Within the entries below, the lines from the one with "16, 4: 699992308690990045057929990531509030" through the one with "Numbering is sequential" are to be set down exactly, both ends kept.

Items listed in a dataset
■ ■ ■ ■
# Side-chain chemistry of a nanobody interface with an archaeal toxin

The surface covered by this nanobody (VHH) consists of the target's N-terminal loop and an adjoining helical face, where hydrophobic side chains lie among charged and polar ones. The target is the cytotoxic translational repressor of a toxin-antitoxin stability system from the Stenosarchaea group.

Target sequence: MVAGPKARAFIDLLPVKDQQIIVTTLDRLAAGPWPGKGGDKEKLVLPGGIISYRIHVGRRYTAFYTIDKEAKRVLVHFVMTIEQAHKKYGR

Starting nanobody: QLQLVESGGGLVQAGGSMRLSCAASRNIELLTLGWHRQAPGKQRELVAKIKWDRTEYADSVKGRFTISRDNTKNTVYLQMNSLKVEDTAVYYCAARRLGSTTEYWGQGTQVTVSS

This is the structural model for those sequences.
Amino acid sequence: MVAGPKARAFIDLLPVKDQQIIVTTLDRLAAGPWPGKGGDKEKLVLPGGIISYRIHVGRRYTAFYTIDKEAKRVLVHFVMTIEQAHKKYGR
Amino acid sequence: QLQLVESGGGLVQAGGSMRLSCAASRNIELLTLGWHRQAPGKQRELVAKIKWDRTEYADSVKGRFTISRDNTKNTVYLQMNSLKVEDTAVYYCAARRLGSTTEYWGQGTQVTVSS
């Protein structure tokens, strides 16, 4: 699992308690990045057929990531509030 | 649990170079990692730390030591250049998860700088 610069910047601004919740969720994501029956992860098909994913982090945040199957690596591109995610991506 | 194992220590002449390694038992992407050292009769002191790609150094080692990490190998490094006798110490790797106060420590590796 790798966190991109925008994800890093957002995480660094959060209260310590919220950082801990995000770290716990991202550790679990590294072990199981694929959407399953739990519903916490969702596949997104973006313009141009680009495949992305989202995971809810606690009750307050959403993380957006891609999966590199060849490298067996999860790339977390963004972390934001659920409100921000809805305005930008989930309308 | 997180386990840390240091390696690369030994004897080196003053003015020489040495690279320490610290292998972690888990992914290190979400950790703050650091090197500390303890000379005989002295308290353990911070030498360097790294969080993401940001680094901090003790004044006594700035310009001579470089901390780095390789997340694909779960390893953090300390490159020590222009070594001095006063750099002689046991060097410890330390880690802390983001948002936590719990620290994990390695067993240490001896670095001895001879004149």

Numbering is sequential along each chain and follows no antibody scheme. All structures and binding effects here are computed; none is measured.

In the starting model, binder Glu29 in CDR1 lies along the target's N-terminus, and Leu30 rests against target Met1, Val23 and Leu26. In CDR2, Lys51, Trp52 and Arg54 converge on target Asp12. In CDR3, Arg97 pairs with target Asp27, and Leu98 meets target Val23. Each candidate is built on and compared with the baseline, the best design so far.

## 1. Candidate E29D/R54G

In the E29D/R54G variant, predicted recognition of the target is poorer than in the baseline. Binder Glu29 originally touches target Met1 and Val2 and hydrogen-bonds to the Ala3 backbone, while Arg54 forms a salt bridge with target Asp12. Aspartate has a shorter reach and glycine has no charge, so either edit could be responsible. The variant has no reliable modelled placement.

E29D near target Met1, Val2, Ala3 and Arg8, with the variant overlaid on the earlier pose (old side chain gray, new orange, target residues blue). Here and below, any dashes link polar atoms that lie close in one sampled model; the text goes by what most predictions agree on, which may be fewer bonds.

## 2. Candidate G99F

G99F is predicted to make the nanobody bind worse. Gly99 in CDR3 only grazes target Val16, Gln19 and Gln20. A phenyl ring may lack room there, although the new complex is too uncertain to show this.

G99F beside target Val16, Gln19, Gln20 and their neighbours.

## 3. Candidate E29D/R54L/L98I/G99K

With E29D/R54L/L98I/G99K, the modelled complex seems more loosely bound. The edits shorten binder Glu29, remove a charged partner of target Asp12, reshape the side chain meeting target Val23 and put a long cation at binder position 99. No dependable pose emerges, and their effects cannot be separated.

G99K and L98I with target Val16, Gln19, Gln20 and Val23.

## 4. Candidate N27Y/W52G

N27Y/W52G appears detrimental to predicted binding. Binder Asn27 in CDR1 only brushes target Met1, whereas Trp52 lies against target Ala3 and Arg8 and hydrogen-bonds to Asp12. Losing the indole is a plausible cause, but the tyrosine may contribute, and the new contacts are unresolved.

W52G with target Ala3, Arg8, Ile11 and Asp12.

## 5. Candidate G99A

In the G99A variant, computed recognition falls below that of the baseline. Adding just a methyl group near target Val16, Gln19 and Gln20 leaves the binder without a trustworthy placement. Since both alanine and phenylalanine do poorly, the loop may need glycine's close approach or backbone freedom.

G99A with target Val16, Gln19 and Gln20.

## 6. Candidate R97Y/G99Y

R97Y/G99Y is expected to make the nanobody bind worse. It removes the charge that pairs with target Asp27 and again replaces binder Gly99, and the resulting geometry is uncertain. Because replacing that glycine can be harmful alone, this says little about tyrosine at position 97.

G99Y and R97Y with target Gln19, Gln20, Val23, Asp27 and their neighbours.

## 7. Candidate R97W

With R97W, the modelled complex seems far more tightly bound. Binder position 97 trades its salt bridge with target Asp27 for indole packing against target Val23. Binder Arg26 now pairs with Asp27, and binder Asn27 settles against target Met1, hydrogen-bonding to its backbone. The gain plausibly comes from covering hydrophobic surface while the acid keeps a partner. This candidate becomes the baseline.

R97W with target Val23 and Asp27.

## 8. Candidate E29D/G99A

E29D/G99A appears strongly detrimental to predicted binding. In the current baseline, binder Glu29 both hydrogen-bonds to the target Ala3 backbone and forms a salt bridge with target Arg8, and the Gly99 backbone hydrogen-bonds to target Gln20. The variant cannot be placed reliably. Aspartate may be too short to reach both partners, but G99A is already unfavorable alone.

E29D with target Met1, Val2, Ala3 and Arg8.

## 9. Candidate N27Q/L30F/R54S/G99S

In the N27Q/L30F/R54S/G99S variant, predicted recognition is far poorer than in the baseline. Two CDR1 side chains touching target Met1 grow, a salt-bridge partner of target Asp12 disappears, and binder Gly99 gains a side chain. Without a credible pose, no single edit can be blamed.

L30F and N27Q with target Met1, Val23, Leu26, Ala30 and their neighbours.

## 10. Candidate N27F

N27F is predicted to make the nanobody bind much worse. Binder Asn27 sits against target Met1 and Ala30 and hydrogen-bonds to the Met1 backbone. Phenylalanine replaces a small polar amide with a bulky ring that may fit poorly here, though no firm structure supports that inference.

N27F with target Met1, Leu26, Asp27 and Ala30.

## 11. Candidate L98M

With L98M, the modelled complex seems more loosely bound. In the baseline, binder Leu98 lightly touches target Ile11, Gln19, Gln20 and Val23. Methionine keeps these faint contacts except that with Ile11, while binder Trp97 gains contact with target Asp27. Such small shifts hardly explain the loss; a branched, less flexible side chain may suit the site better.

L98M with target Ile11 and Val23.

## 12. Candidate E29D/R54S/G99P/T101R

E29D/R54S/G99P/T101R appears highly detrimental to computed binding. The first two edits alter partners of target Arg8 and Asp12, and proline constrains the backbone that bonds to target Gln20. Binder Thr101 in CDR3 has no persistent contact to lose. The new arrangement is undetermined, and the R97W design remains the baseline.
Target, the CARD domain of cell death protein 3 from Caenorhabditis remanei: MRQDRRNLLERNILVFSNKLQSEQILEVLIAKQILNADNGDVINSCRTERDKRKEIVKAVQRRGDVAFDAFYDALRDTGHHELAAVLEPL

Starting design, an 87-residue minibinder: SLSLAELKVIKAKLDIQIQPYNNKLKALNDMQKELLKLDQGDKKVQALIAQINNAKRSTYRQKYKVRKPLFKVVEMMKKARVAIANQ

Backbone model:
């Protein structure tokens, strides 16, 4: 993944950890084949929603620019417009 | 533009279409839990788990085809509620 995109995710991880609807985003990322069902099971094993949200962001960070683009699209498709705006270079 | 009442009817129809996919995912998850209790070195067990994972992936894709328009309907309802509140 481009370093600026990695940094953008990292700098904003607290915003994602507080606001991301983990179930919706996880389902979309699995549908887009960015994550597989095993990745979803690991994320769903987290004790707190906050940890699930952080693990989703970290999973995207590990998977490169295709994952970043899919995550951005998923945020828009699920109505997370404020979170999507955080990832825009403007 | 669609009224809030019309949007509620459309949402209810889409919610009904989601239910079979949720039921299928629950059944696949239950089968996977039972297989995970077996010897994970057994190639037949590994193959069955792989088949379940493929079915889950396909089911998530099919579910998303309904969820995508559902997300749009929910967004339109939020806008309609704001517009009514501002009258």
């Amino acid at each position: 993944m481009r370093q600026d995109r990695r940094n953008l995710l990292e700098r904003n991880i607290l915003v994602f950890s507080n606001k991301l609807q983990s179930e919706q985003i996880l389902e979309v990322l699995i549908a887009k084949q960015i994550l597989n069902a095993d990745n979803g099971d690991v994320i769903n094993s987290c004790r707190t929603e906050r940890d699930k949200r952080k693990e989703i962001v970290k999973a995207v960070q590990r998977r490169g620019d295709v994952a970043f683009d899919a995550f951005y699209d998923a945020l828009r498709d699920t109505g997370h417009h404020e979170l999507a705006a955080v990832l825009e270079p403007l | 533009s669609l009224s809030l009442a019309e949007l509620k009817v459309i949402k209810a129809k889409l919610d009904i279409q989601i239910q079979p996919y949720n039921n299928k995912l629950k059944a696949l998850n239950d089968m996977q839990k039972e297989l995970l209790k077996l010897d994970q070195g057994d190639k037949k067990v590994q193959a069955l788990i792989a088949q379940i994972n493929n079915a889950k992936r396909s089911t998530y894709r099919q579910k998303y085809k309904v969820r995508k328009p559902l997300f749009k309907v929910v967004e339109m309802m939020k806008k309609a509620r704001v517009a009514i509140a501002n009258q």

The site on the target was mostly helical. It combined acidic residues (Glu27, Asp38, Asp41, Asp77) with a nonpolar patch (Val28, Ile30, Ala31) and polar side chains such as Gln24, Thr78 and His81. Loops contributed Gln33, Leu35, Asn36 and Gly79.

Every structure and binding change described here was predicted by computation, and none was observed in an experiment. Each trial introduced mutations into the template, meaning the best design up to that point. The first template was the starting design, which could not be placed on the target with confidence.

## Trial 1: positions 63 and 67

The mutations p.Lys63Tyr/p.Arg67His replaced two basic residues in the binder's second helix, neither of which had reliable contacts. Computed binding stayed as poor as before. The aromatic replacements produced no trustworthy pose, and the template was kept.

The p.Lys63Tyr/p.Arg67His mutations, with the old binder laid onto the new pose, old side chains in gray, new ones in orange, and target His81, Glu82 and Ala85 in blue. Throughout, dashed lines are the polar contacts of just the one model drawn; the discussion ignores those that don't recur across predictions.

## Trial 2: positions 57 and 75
■ ■ ■ ■
Your solution.
């Protein structure tokens, strides 16, 4: 699992308690990045057929990531509030 | 649990170079990692730390030591250049998860700088 610069910047601004919740969720994501029956992860098909994913982090945040199957690596591109995610991506 | 194992220590002449390694038992992407050292009769002191790609150094080692990490190998490094006798110490790797106060420590590796 790798966190991109925008994800890093957002995480660094959060209260310590919220950082801990995000770290716990991202550790679990590294072990199981694929959407399953739990519903916490969702596949997104973006313009141009680009495949992305989202995971809810606690009750307050959403993380957006891609999966590199060849490298067996999860790339977390963004972390934001659920409100921000809805305005930008989930309308 | 997180386990840390240091390696690369030994004897080196003053003015020489040495690279320490610290292998972690888990992914290190979400950790703050650091090197500390303890000379005989002295308290353990911070030498360097790294969080993401940001680094901090003790004044006594700035310009001579470089901390780095390789997340694909779960390893953090300390490159020590222009070594001095006063750099002689046991060097410890330390880690802390983001948002936590719990620290994990390695067993240490001896670095001895001879004149």

Numbering is sequential along each chain and follows no antibody scheme. All structures and binding effects here are computed; none is measured.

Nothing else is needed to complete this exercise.